> _Work order_:
Which lines of the records below contain the word "predicted"? Show each one.

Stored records
++++++

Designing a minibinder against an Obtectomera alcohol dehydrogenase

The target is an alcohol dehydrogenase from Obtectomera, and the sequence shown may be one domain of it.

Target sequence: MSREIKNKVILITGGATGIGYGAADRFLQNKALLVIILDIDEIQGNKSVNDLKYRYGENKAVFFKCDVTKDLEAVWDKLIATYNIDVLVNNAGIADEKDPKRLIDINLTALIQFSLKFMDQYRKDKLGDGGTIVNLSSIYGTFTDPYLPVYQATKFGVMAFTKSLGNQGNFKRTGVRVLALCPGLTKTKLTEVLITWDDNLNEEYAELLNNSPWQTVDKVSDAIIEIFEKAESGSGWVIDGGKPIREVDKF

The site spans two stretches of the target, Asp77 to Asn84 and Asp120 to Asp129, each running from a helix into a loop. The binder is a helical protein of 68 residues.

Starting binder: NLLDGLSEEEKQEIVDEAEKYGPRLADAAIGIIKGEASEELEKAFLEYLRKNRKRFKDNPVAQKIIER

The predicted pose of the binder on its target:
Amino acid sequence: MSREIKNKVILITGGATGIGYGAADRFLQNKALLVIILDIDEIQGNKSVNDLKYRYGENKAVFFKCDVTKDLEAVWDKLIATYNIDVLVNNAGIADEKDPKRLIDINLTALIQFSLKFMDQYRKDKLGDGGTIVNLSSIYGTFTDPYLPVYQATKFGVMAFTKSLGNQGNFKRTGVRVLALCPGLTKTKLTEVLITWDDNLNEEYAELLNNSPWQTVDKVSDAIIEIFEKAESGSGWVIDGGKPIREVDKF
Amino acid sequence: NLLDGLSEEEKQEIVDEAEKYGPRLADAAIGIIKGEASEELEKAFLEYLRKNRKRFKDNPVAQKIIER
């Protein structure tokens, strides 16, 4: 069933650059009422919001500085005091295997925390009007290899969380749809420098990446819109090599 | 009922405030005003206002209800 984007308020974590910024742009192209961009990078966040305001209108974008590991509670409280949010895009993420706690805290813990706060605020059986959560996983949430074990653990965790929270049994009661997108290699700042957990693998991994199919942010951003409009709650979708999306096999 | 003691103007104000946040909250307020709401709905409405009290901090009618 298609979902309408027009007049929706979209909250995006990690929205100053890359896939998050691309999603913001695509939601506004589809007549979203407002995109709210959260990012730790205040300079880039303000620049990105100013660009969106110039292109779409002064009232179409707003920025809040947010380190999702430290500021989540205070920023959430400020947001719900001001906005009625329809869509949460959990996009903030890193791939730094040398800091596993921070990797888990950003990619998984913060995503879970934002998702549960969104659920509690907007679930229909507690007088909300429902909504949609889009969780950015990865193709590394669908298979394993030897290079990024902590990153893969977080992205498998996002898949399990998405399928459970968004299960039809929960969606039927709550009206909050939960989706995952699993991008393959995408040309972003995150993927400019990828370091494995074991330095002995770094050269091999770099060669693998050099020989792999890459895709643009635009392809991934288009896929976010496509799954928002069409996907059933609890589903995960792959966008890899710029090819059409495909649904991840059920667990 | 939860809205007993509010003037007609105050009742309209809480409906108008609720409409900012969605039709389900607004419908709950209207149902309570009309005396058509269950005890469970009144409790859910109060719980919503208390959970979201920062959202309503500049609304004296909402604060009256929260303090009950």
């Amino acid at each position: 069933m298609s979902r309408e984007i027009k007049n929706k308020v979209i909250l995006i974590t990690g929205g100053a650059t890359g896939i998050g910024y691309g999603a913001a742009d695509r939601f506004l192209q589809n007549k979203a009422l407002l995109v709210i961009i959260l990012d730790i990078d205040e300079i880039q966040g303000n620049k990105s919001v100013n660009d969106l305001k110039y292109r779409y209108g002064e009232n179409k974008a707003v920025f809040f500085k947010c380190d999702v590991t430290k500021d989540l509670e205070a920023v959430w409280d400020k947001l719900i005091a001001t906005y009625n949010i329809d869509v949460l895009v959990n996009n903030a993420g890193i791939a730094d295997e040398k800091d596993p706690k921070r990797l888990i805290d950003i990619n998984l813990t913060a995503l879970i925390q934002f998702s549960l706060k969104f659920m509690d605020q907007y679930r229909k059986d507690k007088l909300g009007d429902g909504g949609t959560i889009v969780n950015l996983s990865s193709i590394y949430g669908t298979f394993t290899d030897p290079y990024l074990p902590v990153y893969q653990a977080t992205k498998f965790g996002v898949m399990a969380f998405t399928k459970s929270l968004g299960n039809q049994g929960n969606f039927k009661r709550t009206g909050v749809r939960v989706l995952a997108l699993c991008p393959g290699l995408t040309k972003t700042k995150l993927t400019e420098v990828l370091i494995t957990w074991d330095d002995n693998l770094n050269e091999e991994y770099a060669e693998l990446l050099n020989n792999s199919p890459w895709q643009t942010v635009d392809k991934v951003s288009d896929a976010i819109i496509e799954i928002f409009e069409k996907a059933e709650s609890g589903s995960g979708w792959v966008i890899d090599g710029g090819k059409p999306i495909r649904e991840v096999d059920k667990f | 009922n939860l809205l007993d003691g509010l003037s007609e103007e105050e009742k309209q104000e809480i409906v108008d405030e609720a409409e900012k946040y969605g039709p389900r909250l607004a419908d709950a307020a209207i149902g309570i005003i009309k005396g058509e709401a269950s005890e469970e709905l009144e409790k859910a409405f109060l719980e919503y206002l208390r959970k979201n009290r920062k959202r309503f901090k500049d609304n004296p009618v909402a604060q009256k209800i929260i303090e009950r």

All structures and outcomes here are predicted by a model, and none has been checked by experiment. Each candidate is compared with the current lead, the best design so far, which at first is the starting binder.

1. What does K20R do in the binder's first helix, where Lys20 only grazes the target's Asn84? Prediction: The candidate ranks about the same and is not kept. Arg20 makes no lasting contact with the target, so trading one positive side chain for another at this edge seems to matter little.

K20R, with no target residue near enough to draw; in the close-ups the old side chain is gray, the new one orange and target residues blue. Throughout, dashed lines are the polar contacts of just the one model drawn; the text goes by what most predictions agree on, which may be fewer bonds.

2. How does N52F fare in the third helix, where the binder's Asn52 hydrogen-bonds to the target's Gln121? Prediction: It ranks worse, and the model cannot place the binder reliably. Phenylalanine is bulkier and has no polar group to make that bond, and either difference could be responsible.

++++++

> _Expected output_:
The predicted pose of the binder on its target:
All structures and outcomes here are predicted by a model, and none has been checked by experiment. Each candidate is compared with the current lead, the best design so far, which at first is the starting binder.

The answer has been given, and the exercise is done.